▶ **What you are asked to do**
Report every line of the records below that includes the string "against".
---
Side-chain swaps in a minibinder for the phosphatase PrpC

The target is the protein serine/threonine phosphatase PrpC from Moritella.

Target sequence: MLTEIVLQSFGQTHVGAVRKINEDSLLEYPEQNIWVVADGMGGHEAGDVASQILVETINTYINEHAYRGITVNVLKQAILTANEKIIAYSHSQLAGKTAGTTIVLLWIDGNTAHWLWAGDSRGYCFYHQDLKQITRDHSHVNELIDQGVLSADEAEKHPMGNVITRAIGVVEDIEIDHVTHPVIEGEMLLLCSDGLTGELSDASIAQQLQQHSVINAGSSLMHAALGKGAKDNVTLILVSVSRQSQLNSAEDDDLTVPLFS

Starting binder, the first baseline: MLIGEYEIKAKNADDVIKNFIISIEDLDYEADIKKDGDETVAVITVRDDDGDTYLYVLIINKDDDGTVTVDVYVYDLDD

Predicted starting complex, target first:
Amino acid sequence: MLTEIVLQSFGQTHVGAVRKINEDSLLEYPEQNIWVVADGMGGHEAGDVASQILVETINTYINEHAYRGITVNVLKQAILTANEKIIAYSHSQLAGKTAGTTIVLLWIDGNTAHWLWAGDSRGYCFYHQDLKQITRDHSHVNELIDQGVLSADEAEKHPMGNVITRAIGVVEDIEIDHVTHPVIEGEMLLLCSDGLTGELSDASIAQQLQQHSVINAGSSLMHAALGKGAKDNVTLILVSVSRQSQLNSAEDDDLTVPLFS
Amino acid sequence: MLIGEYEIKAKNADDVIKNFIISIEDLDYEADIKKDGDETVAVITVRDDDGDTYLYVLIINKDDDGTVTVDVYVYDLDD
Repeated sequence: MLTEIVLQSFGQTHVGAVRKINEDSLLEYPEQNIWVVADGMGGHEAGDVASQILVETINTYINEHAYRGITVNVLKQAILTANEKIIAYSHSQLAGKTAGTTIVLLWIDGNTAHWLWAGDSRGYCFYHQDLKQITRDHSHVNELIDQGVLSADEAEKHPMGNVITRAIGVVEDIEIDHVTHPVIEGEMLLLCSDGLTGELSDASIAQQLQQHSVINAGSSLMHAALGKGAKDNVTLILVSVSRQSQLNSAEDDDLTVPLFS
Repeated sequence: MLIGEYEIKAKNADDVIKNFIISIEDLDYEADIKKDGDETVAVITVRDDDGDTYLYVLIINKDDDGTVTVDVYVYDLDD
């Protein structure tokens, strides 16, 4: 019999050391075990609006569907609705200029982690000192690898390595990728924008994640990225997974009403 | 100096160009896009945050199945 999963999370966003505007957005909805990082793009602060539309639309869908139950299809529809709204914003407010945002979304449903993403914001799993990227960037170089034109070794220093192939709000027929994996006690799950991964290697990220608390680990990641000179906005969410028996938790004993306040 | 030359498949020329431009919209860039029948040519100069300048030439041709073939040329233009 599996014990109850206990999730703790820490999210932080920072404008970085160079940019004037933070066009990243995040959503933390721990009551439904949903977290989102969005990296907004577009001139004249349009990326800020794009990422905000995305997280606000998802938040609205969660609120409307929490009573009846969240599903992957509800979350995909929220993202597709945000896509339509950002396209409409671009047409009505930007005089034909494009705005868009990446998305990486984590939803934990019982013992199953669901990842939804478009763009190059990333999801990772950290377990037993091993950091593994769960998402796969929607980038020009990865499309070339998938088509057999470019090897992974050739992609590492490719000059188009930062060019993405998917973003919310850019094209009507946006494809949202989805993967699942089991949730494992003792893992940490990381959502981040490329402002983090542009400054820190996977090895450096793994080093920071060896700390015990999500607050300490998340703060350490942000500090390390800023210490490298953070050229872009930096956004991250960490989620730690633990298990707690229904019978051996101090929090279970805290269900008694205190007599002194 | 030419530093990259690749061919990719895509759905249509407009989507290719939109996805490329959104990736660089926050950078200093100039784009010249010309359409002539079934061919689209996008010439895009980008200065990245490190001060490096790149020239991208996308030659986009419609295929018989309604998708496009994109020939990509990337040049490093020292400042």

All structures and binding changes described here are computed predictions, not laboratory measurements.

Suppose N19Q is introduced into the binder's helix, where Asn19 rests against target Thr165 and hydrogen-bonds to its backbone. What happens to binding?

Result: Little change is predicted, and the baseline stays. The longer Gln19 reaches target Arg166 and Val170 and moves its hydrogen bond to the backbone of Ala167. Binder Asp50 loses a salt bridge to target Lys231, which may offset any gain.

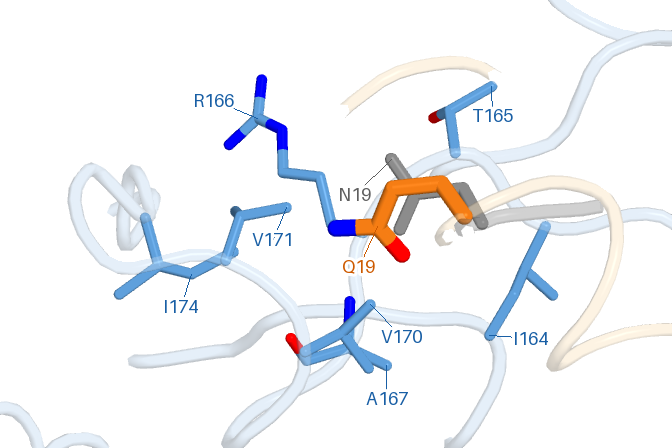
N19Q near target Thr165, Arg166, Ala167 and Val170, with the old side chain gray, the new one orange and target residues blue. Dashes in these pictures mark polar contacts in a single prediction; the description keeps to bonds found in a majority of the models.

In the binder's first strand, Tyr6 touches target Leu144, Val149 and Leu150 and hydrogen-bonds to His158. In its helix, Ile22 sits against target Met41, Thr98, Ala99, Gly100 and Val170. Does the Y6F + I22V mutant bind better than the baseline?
---
▶ **Response**
Suppose N19Q is introduced into the binder's helix, where Asn19 rests against target Thr165 and hydrogen-bonds to its backbone. What happens to binding?
In the binder's first strand, Tyr6 touches target Leu144, Val149 and Leu150 and hydrogen-bonds to His158. In its helix, Ile22 sits against target Met41, Thr98, Ala99, Gly100 and Val170. Does the Y6F + I22V mutant bind better than the baseline?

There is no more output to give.